*ASSIGNMENT*. Below are some records. Pull every line that contains the word "also".

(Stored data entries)
○ ○ ○
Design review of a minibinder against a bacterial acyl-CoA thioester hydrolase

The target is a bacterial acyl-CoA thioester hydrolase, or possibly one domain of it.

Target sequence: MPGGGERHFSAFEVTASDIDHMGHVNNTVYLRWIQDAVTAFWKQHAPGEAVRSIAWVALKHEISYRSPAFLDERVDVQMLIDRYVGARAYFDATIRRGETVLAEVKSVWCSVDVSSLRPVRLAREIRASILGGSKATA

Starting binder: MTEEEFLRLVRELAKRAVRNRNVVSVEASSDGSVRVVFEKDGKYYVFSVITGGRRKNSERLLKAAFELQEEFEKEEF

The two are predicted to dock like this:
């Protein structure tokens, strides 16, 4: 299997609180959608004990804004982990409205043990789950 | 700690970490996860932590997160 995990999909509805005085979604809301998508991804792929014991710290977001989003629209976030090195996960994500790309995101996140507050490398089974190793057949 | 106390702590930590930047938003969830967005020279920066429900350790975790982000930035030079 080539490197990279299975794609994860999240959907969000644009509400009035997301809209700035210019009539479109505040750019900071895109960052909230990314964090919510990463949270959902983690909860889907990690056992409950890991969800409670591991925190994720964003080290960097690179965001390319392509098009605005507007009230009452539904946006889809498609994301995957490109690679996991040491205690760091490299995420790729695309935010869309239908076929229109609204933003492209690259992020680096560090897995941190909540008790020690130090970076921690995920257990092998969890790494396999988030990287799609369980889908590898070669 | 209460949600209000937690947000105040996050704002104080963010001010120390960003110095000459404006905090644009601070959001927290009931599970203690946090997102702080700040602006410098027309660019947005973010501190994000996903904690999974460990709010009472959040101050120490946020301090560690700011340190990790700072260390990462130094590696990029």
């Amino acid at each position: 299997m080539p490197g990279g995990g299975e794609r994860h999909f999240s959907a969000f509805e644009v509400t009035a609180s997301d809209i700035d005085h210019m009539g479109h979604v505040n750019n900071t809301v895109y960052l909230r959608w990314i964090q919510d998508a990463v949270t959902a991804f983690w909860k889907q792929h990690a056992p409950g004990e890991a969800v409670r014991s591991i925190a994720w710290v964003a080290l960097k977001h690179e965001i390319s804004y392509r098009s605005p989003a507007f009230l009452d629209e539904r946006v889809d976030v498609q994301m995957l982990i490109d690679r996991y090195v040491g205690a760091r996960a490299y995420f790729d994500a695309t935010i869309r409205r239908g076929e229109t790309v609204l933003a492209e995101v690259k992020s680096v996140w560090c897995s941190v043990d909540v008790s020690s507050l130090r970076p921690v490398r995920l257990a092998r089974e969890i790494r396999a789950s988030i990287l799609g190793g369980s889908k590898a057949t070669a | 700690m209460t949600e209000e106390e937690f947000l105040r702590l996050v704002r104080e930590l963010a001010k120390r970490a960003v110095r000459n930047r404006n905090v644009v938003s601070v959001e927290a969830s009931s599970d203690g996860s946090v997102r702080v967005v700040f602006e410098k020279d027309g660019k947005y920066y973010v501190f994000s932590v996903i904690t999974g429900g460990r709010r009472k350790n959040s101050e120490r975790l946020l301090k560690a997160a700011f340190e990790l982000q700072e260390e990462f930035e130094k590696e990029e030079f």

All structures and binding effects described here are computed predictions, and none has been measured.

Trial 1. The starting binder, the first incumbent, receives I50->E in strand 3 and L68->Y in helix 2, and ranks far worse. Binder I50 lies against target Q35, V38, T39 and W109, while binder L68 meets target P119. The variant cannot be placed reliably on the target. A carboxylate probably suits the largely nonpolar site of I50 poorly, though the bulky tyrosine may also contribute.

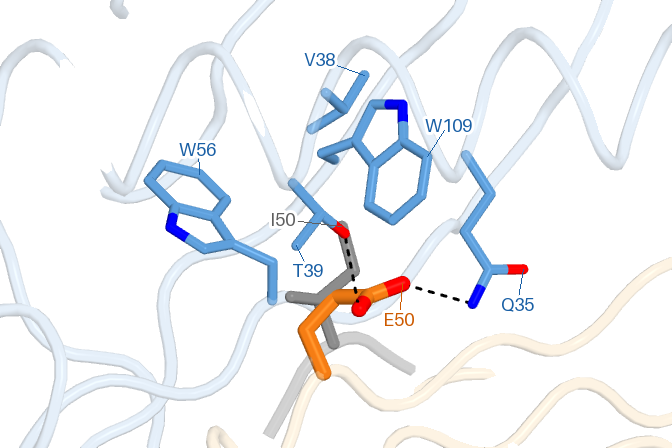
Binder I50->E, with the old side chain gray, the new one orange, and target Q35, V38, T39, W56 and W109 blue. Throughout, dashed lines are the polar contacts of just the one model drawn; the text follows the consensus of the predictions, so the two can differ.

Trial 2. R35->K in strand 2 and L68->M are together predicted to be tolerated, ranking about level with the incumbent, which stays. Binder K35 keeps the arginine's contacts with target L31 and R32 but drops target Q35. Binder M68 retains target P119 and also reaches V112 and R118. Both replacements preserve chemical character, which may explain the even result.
○ ○ ○
*SOLUTION FOR THIS TASK*.
Trial 1. The starting binder, the first incumbent, receives I50->E in strand 3 and L68->Y in helix 2, and ranks far worse. Binder I50 lies against target Q35, V38, T39 and W109, while binder L68 meets target P119. The variant cannot be placed reliably on the target. A carboxylate probably suits the largely nonpolar site of I50 poorly, though the bulky tyrosine may also contribute.
Trial 2. R35->K in strand 2 and L68->M are together predicted to be tolerated, ranking about level with the incumbent, which stays. Binder K35 keeps the arginine's contacts with target L31 and R32 but drops target Q35. Binder M68 retains target P119 and also reaches V112 and R118. Both replacements preserve chemical character, which may explain the even result.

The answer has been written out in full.